- **ASSIGNMENT**: Below is a set of entries. Reproduce exactly the lines from the one containing "The p.Ile32Ala and" through the end, both included.

- **DATA RECORDS**:
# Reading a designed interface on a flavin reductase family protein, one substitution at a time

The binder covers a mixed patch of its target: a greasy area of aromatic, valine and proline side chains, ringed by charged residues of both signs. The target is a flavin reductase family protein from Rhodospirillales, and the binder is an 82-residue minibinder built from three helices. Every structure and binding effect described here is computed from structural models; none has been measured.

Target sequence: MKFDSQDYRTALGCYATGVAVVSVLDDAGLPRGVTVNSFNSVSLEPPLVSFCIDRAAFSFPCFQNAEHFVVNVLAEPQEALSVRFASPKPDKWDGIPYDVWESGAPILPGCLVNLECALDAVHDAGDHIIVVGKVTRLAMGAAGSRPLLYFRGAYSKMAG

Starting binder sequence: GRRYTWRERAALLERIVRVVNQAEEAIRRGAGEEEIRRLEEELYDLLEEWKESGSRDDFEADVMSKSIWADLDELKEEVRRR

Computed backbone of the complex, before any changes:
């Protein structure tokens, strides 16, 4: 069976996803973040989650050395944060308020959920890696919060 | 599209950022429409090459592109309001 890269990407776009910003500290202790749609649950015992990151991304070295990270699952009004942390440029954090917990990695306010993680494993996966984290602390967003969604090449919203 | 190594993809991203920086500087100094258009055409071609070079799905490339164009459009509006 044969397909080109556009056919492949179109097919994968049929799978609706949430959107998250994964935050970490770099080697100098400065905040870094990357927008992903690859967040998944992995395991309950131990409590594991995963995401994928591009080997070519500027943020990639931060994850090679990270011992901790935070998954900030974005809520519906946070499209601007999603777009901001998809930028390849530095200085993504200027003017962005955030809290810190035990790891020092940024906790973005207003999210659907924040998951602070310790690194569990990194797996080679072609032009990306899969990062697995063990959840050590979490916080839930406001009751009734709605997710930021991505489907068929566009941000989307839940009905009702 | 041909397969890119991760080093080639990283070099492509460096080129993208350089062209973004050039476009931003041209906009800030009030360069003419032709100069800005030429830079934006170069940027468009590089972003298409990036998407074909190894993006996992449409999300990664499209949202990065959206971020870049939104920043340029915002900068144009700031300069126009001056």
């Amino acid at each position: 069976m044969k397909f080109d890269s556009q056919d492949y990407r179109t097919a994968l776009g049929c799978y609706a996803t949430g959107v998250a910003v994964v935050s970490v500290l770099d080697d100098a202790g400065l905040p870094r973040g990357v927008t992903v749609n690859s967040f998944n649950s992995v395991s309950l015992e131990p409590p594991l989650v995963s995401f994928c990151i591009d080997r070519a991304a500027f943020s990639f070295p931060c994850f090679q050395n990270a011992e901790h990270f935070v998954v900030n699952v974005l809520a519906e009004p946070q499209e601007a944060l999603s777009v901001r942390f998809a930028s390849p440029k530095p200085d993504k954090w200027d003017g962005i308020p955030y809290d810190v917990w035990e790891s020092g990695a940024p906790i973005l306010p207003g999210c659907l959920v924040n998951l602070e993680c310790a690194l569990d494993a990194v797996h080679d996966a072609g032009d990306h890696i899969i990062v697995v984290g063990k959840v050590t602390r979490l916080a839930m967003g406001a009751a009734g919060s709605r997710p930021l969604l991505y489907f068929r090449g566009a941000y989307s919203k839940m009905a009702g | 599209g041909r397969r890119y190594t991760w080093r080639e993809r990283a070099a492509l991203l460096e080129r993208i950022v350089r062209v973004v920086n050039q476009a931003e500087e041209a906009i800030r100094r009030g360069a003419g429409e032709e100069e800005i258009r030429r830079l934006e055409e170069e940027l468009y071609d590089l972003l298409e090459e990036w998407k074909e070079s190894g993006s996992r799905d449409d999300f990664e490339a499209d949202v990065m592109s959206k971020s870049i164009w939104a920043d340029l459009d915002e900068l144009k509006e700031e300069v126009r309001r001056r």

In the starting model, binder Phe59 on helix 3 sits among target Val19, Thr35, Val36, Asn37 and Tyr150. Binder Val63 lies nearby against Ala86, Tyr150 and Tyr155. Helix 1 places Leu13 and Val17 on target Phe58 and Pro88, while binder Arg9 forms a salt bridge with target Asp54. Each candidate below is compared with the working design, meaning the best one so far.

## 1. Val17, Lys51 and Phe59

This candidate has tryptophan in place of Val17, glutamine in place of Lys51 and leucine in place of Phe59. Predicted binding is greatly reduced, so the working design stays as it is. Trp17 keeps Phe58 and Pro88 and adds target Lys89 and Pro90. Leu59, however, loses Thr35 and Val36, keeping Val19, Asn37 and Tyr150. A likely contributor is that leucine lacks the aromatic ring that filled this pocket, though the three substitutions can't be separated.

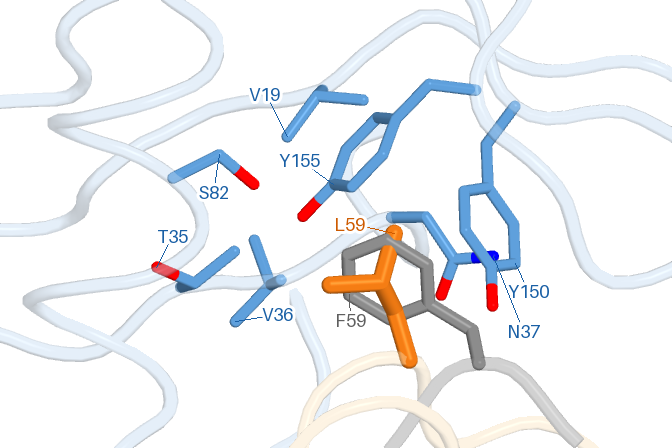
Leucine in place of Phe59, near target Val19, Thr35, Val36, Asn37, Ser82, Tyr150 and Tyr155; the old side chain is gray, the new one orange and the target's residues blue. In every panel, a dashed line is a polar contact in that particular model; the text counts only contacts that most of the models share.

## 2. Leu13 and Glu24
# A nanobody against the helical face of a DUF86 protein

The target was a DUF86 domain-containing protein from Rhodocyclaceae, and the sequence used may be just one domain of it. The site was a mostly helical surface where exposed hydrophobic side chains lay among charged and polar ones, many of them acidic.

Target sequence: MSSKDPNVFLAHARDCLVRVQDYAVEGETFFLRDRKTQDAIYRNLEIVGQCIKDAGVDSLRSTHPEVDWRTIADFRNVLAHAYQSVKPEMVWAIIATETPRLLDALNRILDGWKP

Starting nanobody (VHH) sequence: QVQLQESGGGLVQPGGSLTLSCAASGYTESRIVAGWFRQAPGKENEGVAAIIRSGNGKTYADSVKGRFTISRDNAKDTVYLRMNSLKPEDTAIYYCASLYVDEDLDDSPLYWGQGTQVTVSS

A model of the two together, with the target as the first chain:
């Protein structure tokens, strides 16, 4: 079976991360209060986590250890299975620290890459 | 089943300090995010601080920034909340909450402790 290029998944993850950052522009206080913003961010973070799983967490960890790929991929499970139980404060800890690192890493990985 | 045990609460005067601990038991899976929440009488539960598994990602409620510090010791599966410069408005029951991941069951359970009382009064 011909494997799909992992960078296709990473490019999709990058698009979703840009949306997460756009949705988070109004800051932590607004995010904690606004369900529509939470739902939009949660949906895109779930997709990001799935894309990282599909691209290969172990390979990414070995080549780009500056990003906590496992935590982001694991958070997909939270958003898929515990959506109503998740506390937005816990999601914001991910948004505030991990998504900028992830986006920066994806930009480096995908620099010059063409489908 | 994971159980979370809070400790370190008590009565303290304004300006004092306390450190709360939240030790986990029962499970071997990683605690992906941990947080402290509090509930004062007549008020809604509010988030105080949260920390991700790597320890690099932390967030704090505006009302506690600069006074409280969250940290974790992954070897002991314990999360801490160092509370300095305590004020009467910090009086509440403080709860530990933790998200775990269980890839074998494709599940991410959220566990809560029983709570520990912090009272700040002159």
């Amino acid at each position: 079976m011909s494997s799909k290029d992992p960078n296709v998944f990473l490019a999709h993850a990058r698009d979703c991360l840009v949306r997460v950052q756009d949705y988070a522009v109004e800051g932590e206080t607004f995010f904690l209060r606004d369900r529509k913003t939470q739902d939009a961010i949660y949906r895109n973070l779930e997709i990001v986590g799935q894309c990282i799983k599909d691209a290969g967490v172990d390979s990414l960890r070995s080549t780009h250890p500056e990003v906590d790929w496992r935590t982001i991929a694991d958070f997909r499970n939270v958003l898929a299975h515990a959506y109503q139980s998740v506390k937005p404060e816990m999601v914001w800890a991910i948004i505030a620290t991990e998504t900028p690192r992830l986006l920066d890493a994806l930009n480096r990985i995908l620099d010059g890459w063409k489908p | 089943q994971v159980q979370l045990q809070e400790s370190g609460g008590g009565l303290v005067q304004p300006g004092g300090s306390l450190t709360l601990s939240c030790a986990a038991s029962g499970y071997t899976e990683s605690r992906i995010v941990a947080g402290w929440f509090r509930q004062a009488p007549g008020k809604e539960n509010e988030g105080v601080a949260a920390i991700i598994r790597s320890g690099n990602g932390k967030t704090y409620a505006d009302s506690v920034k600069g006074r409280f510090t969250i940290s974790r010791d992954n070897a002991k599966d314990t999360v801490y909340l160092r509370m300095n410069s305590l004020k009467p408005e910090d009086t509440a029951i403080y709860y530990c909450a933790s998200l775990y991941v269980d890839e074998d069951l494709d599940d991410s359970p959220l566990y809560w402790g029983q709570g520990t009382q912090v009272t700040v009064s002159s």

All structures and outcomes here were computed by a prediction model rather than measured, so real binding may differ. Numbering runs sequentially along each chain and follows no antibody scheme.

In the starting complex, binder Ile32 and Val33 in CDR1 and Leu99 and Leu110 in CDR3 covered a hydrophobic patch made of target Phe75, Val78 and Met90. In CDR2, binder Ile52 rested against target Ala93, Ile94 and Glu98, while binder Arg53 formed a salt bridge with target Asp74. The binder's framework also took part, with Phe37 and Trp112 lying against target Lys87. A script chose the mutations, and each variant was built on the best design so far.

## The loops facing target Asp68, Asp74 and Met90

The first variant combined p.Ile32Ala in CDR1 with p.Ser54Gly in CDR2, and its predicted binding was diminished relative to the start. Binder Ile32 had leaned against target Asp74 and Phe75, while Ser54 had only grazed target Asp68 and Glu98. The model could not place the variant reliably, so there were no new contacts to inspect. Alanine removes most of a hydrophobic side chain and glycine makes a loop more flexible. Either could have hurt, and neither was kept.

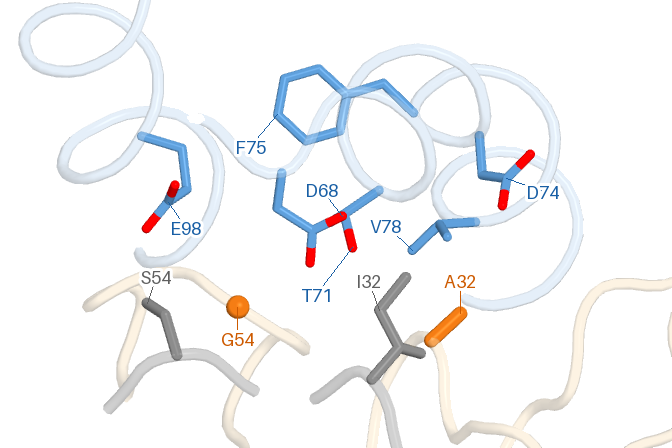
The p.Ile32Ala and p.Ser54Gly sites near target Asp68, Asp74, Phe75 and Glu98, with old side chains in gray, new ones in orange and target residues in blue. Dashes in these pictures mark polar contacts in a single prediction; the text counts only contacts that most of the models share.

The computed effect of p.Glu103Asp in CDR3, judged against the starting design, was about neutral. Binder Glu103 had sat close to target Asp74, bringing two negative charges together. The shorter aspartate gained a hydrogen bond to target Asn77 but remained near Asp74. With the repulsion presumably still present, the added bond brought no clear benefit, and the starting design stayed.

- **EXERCISE SOLUTION**:
The p.Ile32Ala and p.Ser54Gly sites near target Asp68, Asp74, Phe75 and Glu98, with old side chains in gray, new ones in orange and target residues in blue. Dashes in these pictures mark polar contacts in a single prediction; the text counts only contacts that most of the models share.

The computed effect of p.Glu103Asp in CDR3, judged against the starting design, was about neutral. Binder Glu103 had sat close to target Asp74, bringing two negative charges together. The shorter aspartate gained a hydrogen bond to target Asn77 but remained near Asp74. With the repulsion presumably still present, the added bond brought no clear benefit, and the starting design stayed.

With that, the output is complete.